Ahora, sentada junto a otro hombre al pie de la Melilla antigua, Teresa pensaba en esa foto. Pensaba en ella porque apenas llegados allí, mientras su acompañante encargaba los pinchitos al moro del hornillo de carbón, un fotógrafo callejero con una vieja Yashica colgada al cuello se les había acercado, y cuando le decían que no, gracias, ella se preguntó qué futuro podrían leer un día en la foto que no iban a hacerse, si la contemplaran años más tarde.
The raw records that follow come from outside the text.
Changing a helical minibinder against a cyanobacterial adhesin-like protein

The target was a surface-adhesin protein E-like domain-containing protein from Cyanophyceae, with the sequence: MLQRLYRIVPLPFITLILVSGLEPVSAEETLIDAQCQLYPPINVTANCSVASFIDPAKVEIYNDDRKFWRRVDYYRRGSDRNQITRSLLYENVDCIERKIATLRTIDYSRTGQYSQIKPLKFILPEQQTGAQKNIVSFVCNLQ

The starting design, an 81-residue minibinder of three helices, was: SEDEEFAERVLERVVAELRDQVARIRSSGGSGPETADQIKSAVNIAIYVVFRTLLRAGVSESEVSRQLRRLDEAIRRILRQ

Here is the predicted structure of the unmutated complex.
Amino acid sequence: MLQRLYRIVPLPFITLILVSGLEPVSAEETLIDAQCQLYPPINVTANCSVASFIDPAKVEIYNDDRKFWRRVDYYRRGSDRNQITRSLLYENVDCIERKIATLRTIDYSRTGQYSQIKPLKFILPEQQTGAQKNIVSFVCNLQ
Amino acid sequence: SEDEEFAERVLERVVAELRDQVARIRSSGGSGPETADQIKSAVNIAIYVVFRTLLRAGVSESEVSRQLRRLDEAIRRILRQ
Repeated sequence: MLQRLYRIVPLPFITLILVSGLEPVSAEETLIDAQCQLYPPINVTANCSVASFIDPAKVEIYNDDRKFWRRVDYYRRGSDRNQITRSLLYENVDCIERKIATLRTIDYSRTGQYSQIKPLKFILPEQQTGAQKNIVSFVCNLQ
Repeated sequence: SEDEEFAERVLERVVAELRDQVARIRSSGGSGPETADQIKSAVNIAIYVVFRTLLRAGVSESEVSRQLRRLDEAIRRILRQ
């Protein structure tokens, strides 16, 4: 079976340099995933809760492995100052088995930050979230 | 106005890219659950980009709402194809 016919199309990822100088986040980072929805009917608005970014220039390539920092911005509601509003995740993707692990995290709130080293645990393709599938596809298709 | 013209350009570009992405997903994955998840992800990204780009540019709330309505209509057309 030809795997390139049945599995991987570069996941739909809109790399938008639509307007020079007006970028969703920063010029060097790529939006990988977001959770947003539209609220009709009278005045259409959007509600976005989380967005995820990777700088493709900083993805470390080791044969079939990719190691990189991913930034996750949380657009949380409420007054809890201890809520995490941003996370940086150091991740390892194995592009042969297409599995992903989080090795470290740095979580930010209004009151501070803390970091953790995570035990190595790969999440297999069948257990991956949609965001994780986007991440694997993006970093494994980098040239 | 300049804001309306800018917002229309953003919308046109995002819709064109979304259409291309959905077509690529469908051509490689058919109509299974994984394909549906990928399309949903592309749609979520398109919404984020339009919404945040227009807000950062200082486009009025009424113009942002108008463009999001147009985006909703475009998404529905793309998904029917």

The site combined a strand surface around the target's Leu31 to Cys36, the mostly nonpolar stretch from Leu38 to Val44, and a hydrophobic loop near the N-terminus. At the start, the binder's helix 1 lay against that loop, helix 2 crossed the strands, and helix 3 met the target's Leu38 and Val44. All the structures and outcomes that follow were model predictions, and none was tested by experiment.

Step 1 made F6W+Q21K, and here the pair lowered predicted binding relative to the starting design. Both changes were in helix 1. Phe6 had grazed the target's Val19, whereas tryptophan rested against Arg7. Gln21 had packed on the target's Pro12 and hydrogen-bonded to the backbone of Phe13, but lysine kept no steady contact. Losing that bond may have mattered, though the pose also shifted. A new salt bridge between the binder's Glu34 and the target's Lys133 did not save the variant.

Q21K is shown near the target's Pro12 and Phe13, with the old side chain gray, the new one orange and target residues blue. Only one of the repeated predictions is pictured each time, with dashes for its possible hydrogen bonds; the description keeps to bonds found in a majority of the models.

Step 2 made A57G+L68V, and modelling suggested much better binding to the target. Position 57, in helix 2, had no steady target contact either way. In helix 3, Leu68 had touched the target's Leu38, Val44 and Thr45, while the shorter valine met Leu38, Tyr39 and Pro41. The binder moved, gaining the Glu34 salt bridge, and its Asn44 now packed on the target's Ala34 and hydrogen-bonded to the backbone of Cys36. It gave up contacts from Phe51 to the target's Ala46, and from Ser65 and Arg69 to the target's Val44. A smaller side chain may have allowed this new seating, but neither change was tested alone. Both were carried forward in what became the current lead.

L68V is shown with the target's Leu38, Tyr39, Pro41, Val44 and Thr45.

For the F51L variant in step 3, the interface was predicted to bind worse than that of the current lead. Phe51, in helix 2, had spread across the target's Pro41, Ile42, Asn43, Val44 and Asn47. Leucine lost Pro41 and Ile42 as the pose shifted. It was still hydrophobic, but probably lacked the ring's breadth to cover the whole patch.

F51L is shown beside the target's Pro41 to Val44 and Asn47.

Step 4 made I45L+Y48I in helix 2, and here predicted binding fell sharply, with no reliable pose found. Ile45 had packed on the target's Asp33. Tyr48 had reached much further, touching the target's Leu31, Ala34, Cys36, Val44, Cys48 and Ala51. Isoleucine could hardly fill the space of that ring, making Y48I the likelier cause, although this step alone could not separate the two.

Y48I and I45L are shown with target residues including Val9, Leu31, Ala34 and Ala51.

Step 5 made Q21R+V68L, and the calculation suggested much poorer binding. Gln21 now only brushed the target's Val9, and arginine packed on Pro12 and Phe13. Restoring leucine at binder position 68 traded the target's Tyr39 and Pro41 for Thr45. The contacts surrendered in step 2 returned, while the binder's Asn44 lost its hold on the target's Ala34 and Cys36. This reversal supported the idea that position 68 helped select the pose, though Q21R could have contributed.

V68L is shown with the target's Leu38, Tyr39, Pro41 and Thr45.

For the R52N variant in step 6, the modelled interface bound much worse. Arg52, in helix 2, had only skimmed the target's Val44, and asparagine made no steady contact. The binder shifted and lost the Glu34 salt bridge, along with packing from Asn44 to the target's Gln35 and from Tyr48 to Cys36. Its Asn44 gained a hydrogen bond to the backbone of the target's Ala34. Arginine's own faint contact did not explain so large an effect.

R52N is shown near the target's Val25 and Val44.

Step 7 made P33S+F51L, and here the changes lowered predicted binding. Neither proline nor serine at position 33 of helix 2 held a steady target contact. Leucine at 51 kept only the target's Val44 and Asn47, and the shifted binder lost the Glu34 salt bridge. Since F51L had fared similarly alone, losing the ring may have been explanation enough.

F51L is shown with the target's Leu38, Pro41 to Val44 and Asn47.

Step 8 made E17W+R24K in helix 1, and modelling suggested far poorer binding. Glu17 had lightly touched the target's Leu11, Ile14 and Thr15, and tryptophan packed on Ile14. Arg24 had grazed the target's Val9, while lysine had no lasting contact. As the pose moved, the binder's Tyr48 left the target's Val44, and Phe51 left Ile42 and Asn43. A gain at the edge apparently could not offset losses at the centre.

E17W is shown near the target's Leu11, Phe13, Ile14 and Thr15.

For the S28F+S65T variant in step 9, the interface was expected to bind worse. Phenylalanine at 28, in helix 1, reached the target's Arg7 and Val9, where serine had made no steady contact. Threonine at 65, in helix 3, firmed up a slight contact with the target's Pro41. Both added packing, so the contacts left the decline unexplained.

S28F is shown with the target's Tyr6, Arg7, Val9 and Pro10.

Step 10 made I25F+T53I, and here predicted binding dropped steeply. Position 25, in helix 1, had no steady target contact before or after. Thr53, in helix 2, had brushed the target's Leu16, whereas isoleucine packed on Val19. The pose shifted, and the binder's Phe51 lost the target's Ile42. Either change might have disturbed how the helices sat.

Qué signos iban a interpretar, cuando todo se hubiera cumplido, en aquella escena junto a la muralla, con el mar resonando a pocos metros, el oleaje batiendo las rocas tras el arco del muro medieval que dejaba ver un trozo de cielo azul intenso, el olor a algas y a piedra centenaria y a basura de la playa mezclándose con el aroma de los pinchitos especiados dorándose sobre las brasas. –Me voy esta noche –dijo Santiago.
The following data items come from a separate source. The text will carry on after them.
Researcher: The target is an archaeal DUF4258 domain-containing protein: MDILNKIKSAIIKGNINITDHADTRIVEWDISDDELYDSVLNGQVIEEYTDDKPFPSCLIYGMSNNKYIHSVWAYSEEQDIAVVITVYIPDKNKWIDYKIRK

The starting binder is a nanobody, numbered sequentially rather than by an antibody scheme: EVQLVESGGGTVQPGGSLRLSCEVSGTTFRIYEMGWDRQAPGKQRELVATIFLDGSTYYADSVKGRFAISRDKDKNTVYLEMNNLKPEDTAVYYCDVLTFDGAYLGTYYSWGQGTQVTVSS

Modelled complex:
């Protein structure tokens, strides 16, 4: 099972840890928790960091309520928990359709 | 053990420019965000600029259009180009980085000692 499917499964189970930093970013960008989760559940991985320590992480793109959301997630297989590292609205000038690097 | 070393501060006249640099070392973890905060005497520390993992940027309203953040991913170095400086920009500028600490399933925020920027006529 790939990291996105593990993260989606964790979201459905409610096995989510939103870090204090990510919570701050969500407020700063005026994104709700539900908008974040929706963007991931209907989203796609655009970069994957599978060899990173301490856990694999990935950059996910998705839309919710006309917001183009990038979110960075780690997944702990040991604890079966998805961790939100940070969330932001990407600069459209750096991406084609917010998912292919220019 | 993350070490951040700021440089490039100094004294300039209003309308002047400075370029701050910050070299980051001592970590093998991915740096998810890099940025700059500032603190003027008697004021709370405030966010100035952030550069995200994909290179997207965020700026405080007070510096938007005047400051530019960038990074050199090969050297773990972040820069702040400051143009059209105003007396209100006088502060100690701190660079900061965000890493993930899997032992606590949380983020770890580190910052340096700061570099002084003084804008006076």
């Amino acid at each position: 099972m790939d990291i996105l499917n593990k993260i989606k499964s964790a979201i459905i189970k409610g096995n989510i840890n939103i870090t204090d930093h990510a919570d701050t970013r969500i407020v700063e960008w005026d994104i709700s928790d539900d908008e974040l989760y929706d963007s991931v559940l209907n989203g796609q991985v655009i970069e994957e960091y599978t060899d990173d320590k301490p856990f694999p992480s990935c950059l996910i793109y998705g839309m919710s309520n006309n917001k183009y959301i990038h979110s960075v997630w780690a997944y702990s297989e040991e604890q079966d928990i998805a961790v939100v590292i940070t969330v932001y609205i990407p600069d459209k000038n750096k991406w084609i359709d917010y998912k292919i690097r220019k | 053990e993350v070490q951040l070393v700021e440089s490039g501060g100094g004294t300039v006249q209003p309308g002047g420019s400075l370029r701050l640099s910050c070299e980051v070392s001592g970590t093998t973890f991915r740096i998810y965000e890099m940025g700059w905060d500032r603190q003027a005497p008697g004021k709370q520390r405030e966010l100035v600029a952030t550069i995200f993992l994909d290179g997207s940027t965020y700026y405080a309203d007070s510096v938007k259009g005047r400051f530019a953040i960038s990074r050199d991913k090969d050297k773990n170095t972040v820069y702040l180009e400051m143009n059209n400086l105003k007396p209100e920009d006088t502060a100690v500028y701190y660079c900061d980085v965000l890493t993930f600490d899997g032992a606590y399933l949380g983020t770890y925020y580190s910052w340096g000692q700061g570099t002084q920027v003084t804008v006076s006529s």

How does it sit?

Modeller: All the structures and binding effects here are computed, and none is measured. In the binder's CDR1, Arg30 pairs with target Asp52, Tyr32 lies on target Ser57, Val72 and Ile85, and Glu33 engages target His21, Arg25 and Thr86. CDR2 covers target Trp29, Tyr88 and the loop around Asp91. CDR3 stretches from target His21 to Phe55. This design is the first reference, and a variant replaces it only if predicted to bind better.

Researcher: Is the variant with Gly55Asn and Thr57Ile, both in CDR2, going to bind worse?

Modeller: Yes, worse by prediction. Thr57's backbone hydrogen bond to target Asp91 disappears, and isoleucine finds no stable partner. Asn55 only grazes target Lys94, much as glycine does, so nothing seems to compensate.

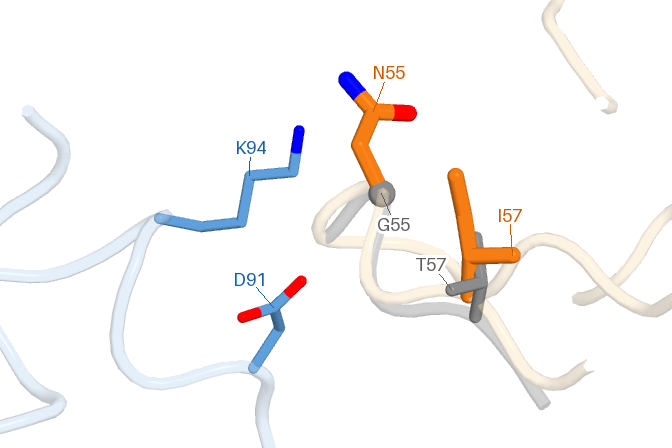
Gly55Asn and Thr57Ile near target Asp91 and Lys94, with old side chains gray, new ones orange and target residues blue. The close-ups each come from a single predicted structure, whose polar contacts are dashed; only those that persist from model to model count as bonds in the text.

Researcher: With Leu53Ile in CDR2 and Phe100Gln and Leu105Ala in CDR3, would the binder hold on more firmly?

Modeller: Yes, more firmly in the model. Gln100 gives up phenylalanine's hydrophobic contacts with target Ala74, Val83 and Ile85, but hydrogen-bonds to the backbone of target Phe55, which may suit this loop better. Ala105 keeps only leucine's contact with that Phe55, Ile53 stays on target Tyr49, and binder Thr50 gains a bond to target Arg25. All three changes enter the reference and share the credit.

Era la sexta desde que se conocían. Teresa contó un par de segundos antes de mirarlo, y asintió al hacerlo.
–¿Dónde?
–Da igual adónde –la miraba grave, dando por sentado que eran malas noticias para ella–. Hay trabajo. Teresa sabía cuál era ese trabajo. Todo estaba a punto al otro lado de la frontera, porque ella misma se había encargado de que lo estuviera. Tenían la palabra de Abdelkader Chaib –la cuenta secreta del coronel en Gibraltar acababa de aumentar un poco– de que no habría problemas en el embarque. Santiago llevaba ocho días pendiente de un aviso en su habitación del hotel Ánfora, con Lalo Veiga vigilando la lancha en una ensenada de la costa marroquí, cerca de Punta Bermeja. A la espera de una carga. Y ahora el aviso había llegado.
–¿Cuándo te regresas?
–No sé. Una semana como mucho.
Movió Teresa un poco la cabeza, asintiendo de nuevo como si una semana fuera el tiempo adecuado. Habría hecho el mismo gesto si hubiese oído un día, o un mes. –Viene el oscuro –apuntó él.
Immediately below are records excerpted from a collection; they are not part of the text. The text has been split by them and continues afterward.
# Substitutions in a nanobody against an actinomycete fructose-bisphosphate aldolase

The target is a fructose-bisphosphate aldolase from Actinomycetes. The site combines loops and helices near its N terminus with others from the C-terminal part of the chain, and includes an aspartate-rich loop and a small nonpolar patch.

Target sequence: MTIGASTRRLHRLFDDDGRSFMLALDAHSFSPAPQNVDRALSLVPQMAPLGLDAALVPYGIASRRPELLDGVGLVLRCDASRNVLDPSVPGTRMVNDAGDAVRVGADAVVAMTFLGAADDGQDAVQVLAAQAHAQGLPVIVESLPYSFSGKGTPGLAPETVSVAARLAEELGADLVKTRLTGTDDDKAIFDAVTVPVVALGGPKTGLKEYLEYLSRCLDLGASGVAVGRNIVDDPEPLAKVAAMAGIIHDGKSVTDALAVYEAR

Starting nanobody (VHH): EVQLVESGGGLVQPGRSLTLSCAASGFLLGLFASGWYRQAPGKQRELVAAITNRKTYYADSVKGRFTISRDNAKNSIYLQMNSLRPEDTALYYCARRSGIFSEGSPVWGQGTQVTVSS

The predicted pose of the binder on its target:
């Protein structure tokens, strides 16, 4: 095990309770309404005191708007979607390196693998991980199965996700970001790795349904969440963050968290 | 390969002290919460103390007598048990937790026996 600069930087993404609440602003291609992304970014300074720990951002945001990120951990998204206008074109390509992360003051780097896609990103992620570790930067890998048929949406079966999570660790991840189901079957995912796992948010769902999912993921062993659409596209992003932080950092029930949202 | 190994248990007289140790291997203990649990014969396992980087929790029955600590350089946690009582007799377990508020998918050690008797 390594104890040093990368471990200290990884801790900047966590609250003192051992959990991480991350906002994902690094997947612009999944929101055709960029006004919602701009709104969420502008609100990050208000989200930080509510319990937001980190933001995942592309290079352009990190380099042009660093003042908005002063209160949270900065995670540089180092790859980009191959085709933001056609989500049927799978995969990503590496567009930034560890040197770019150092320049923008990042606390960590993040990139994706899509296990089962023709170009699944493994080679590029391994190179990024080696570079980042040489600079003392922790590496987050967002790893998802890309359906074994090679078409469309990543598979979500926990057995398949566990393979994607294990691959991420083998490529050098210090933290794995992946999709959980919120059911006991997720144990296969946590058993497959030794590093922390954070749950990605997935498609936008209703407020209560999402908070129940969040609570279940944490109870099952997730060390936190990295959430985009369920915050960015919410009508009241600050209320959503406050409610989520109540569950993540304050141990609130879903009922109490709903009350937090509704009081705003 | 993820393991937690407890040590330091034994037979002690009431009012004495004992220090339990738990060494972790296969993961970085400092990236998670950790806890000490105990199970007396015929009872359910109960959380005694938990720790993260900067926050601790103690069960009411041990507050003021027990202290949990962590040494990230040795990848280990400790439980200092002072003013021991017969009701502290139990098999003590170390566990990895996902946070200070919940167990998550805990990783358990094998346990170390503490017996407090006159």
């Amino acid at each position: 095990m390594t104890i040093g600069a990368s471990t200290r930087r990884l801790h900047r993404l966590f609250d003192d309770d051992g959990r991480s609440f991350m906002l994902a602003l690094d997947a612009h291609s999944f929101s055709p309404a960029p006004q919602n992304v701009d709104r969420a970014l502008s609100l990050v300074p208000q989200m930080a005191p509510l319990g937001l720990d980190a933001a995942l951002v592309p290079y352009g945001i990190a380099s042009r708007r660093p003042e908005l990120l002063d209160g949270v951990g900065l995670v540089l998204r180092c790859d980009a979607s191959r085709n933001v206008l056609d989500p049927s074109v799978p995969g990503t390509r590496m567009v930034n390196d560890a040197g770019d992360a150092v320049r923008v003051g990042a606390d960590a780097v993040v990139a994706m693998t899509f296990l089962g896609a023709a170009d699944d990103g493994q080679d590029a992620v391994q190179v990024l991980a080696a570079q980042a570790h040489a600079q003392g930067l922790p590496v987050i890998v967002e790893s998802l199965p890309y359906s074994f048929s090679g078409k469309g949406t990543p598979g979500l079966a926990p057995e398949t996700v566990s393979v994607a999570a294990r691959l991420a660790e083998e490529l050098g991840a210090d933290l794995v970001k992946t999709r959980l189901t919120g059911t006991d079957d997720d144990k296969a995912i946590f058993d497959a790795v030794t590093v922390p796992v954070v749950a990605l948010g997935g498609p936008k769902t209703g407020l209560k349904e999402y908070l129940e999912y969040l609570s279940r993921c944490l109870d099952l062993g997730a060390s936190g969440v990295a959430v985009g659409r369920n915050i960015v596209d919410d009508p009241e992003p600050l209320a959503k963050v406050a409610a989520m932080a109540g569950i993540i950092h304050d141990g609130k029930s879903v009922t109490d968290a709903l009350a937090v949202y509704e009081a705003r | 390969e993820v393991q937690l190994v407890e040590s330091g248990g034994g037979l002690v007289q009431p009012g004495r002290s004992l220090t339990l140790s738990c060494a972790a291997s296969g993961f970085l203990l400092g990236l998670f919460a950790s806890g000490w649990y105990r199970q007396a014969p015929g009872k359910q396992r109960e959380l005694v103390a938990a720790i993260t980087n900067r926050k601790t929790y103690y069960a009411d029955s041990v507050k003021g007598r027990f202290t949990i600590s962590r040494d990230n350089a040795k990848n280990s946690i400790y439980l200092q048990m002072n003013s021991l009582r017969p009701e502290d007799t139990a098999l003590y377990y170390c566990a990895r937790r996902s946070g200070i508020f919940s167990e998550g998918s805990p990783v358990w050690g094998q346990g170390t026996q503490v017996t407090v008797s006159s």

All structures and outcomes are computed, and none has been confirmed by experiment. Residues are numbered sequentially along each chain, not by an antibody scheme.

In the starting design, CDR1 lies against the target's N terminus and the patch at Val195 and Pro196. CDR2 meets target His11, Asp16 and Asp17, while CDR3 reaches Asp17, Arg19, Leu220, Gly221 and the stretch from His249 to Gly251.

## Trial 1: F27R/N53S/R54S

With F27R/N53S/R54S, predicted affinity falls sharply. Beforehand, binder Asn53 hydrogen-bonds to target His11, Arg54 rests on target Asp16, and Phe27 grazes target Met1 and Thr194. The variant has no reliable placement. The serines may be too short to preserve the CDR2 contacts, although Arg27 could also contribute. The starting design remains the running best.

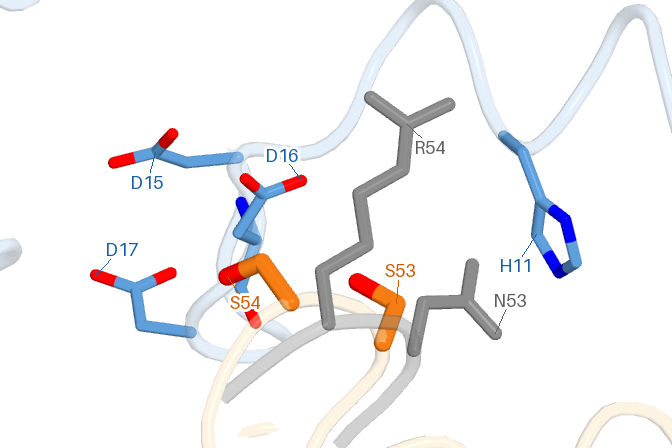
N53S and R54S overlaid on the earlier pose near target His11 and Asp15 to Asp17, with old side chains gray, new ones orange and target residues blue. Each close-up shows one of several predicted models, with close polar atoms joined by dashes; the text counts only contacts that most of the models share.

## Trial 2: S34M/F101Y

Quizá por eso estoy aquí sentada contigo, pensaba ella. Viene la luna nueva y tienes trabajo, y es como si yo estuviera sentenciada a repetir la misma rola. La cuestión es si quiero o no quiero repetirla. Si me conviene o no me conviene.
–Seme fiel –apuntó él, o su sonrisa.
Lo observó como si regresara de muy lejos. Tanto que hizo un esfuerzo para entender a qué chingados se refería.
–Lo intentaré –dijo al fin, cuando comprendió. –Teresa.
–Qué.
–No hace falta que sigas aquí.
La miraba de frente, casi leal. Todos ellos miraban de frente, casi leales. Incluso al mentir, o al prometer cosas que no iban a cumplir jamás, aunque no lo supieran.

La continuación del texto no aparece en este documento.